- **Your instructions**
Only the text is wanted; write out each record below exactly and exclude all pictures.

Dataset items
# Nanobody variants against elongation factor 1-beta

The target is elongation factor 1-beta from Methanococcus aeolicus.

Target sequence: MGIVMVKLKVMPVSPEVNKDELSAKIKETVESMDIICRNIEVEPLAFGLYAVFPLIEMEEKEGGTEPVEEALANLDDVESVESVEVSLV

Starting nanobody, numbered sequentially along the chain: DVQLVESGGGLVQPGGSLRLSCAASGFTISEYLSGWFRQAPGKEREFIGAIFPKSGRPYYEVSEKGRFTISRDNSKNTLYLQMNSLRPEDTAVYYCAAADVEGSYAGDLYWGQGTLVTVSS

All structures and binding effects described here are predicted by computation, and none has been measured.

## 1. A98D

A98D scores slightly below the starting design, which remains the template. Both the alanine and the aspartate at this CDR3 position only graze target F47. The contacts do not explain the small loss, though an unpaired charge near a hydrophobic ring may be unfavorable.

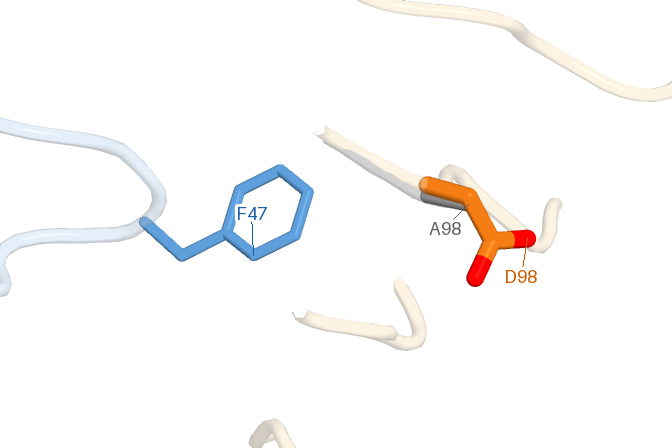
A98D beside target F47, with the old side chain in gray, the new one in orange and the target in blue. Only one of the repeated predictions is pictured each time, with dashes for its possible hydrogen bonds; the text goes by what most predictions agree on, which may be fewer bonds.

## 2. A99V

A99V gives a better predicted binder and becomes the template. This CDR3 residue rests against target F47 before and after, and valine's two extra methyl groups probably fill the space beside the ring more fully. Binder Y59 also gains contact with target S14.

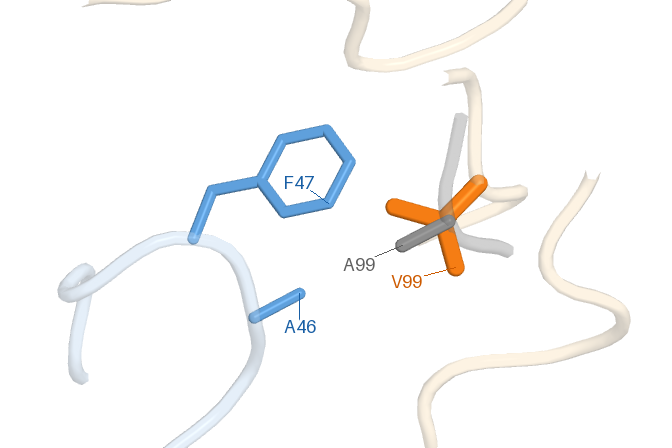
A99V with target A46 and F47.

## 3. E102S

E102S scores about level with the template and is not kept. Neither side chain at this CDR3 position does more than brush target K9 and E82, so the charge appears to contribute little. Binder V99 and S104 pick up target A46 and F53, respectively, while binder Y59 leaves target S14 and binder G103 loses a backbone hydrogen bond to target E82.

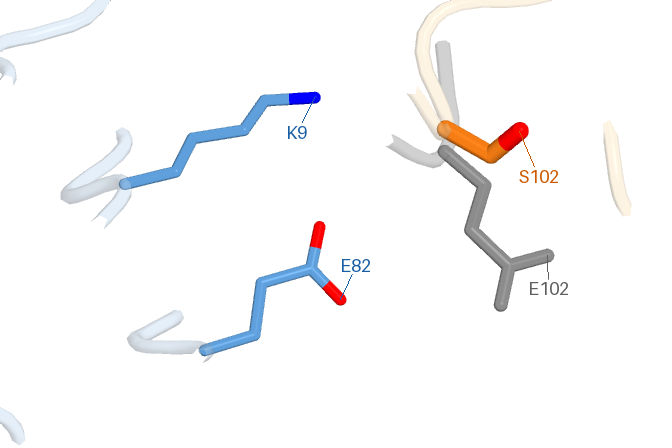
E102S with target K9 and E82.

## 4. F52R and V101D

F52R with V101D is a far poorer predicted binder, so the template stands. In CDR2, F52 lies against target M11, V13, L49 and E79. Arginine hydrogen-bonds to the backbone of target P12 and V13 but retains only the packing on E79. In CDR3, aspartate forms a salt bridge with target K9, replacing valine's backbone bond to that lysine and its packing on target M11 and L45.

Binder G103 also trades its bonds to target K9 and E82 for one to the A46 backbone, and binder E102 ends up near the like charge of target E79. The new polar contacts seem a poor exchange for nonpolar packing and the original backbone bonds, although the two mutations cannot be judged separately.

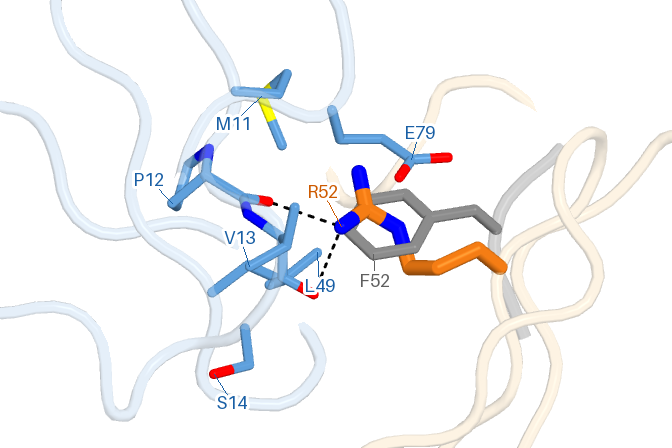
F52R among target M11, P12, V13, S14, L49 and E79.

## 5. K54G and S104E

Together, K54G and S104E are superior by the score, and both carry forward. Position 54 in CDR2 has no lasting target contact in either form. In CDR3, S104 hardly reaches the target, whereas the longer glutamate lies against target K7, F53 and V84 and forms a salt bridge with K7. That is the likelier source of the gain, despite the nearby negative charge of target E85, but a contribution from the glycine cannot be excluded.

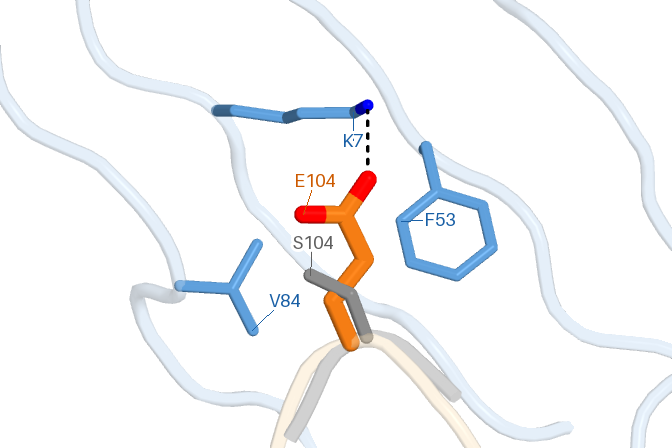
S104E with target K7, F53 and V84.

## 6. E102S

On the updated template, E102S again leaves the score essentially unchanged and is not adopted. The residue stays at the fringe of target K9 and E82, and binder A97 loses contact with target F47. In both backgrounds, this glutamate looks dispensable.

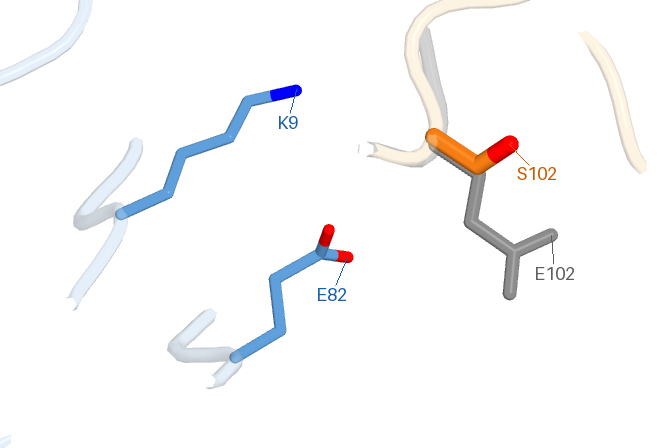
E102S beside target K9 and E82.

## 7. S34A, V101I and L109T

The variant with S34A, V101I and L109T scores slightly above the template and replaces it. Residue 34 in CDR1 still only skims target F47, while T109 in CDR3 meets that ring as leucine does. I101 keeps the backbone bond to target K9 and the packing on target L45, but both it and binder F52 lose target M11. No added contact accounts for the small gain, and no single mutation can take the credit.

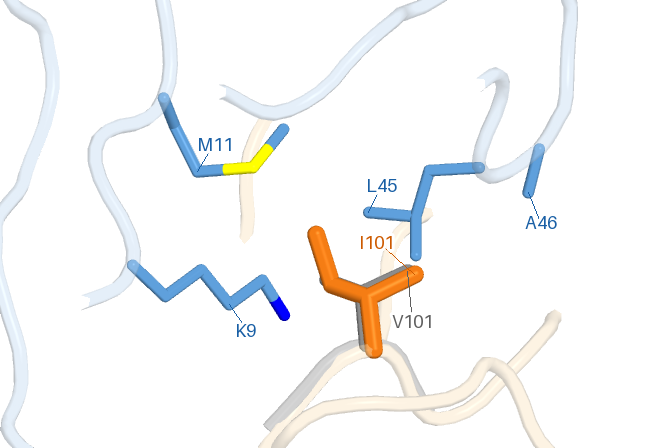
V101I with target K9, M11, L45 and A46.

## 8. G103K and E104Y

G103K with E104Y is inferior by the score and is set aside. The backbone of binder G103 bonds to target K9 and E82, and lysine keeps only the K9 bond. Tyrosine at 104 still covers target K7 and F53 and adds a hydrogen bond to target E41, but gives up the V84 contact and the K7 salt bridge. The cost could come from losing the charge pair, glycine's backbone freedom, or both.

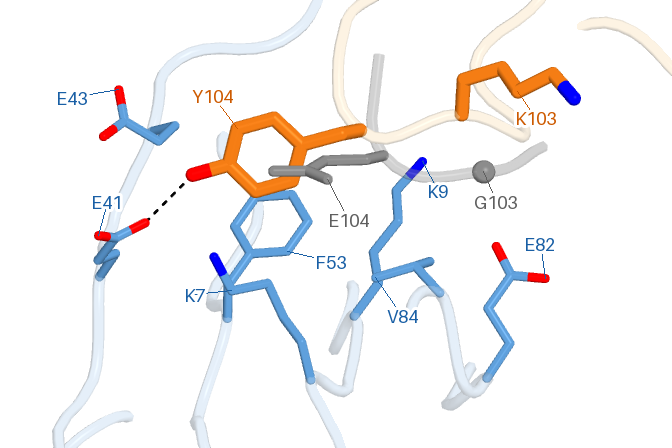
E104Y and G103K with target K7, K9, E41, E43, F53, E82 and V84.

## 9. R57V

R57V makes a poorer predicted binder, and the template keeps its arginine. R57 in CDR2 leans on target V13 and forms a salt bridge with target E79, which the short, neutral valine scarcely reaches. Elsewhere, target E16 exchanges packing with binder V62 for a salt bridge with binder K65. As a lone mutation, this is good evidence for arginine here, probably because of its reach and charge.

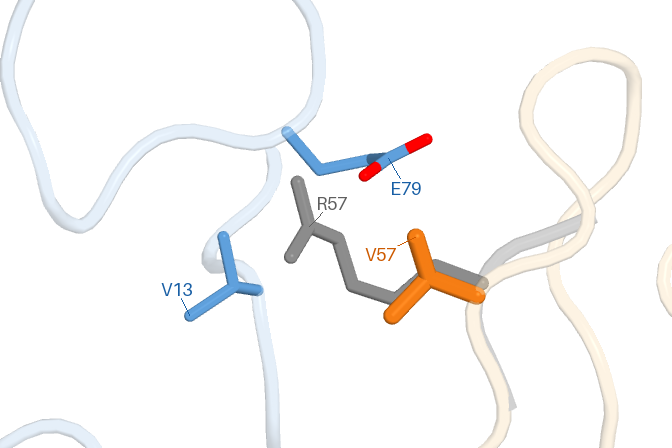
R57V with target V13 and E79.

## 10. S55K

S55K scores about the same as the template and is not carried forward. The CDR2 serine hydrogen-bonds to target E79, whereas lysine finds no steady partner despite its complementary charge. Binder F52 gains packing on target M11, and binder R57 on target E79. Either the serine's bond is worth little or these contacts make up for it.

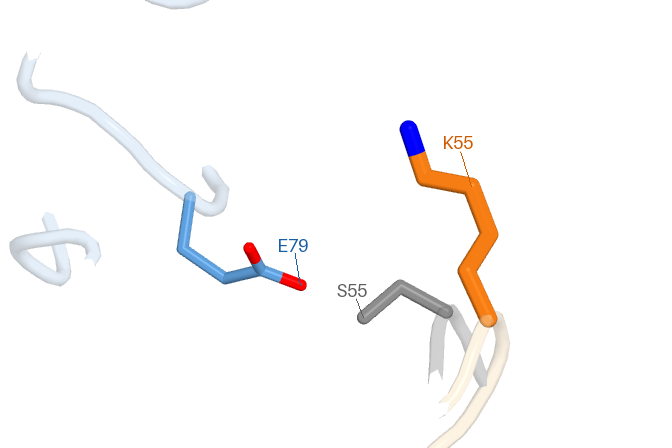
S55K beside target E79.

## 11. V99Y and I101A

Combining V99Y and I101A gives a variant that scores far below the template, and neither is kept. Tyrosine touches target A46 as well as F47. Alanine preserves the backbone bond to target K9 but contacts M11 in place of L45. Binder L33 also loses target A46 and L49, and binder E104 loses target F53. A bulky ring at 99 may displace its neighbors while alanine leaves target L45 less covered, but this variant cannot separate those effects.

- **Exercise result**
# Nanobody variants against elongation factor 1-beta

The target is elongation factor 1-beta from Methanococcus aeolicus.

Target sequence: MGIVMVKLKVMPVSPEVNKDELSAKIKETVESMDIICRNIEVEPLAFGLYAVFPLIEMEEKEGGTEPVEEALANLDDVESVESVEVSLV

Starting nanobody, numbered sequentially along the chain: DVQLVESGGGLVQPGGSLRLSCAASGFTISEYLSGWFRQAPGKEREFIGAIFPKSGRPYYEVSEKGRFTISRDNSKNTLYLQMNSLRPEDTAVYYCAAADVEGSYAGDLYWGQGTLVTVSS

All structures and binding effects described here are predicted by computation, and none has been measured.

## 1. A98D

A98D scores slightly below the starting design, which remains the template. Both the alanine and the aspartate at this CDR3 position only graze target F47. The contacts do not explain the small loss, though an unpaired charge near a hydrophobic ring may be unfavorable.

A98D beside target F47, with the old side chain in gray, the new one in orange and the target in blue. Only one of the repeated predictions is pictured each time, with dashes for its possible hydrogen bonds; the text goes by what most predictions agree on, which may be fewer bonds.

## 2. A99V

A99V gives a better predicted binder and becomes the template. This CDR3 residue rests against target F47 before and after, and valine's two extra methyl groups probably fill the space beside the ring more fully. Binder Y59 also gains contact with target S14.

A99V with target A46 and F47.

## 3. E102S

E102S scores about level with the template and is not kept. Neither side chain at this CDR3 position does more than brush target K9 and E82, so the charge appears to contribute little. Binder V99 and S104 pick up target A46 and F53, respectively, while binder Y59 leaves target S14 and binder G103 loses a backbone hydrogen bond to target E82.

E102S with target K9 and E82.

## 4. F52R and V101D

F52R with V101D is a far poorer predicted binder, so the template stands. In CDR2, F52 lies against target M11, V13, L49 and E79. Arginine hydrogen-bonds to the backbone of target P12 and V13 but retains only the packing on E79. In CDR3, aspartate forms a salt bridge with target K9, replacing valine's backbone bond to that lysine and its packing on target M11 and L45.

Binder G103 also trades its bonds to target K9 and E82 for one to the A46 backbone, and binder E102 ends up near the like charge of target E79. The new polar contacts seem a poor exchange for nonpolar packing and the original backbone bonds, although the two mutations cannot be judged separately.

F52R among target M11, P12, V13, S14, L49 and E79.

## 5. K54G and S104E

Together, K54G and S104E are superior by the score, and both carry forward. Position 54 in CDR2 has no lasting target contact in either form. In CDR3, S104 hardly reaches the target, whereas the longer glutamate lies against target K7, F53 and V84 and forms a salt bridge with K7. That is the likelier source of the gain, despite the nearby negative charge of target E85, but a contribution from the glycine cannot be excluded.

S104E with target K7, F53 and V84.

## 6. E102S

On the updated template, E102S again leaves the score essentially unchanged and is not adopted. The residue stays at the fringe of target K9 and E82, and binder A97 loses contact with target F47. In both backgrounds, this glutamate looks dispensable.

E102S beside target K9 and E82.

## 7. S34A, V101I and L109T

The variant with S34A, V101I and L109T scores slightly above the template and replaces it. Residue 34 in CDR1 still only skims target F47, while T109 in CDR3 meets that ring as leucine does. I101 keeps the backbone bond to target K9 and the packing on target L45, but both it and binder F52 lose target M11. No added contact accounts for the small gain, and no single mutation can take the credit.

V101I with target K9, M11, L45 and A46.

## 8. G103K and E104Y

G103K with E104Y is inferior by the score and is set aside. The backbone of binder G103 bonds to target K9 and E82, and lysine keeps only the K9 bond. Tyrosine at 104 still covers target K7 and F53 and adds a hydrogen bond to target E41, but gives up the V84 contact and the K7 salt bridge. The cost could come from losing the charge pair, glycine's backbone freedom, or both.

E104Y and G103K with target K7, K9, E41, E43, F53, E82 and V84.

## 9. R57V

R57V makes a poorer predicted binder, and the template keeps its arginine. R57 in CDR2 leans on target V13 and forms a salt bridge with target E79, which the short, neutral valine scarcely reaches. Elsewhere, target E16 exchanges packing with binder V62 for a salt bridge with binder K65. As a lone mutation, this is good evidence for arginine here, probably because of its reach and charge.

R57V with target V13 and E79.

## 10. S55K

S55K scores about the same as the template and is not carried forward. The CDR2 serine hydrogen-bonds to target E79, whereas lysine finds no steady partner despite its complementary charge. Binder F52 gains packing on target M11, and binder R57 on target E79. Either the serine's bond is worth little or these contacts make up for it.

S55K beside target E79.

## 11. V99Y and I101A

Combining V99Y and I101A gives a variant that scores far below the template, and neither is kept. Tyrosine touches target A46 as well as F47. Alanine preserves the backbone bond to target K9 but contacts M11 in place of L45. Binder L33 also loses target A46 and L49, and binder E104 loses target F53. A bulky ring at 99 may displace its neighbors while alanine leaves target L45 less covered, but this variant cannot separate those effects.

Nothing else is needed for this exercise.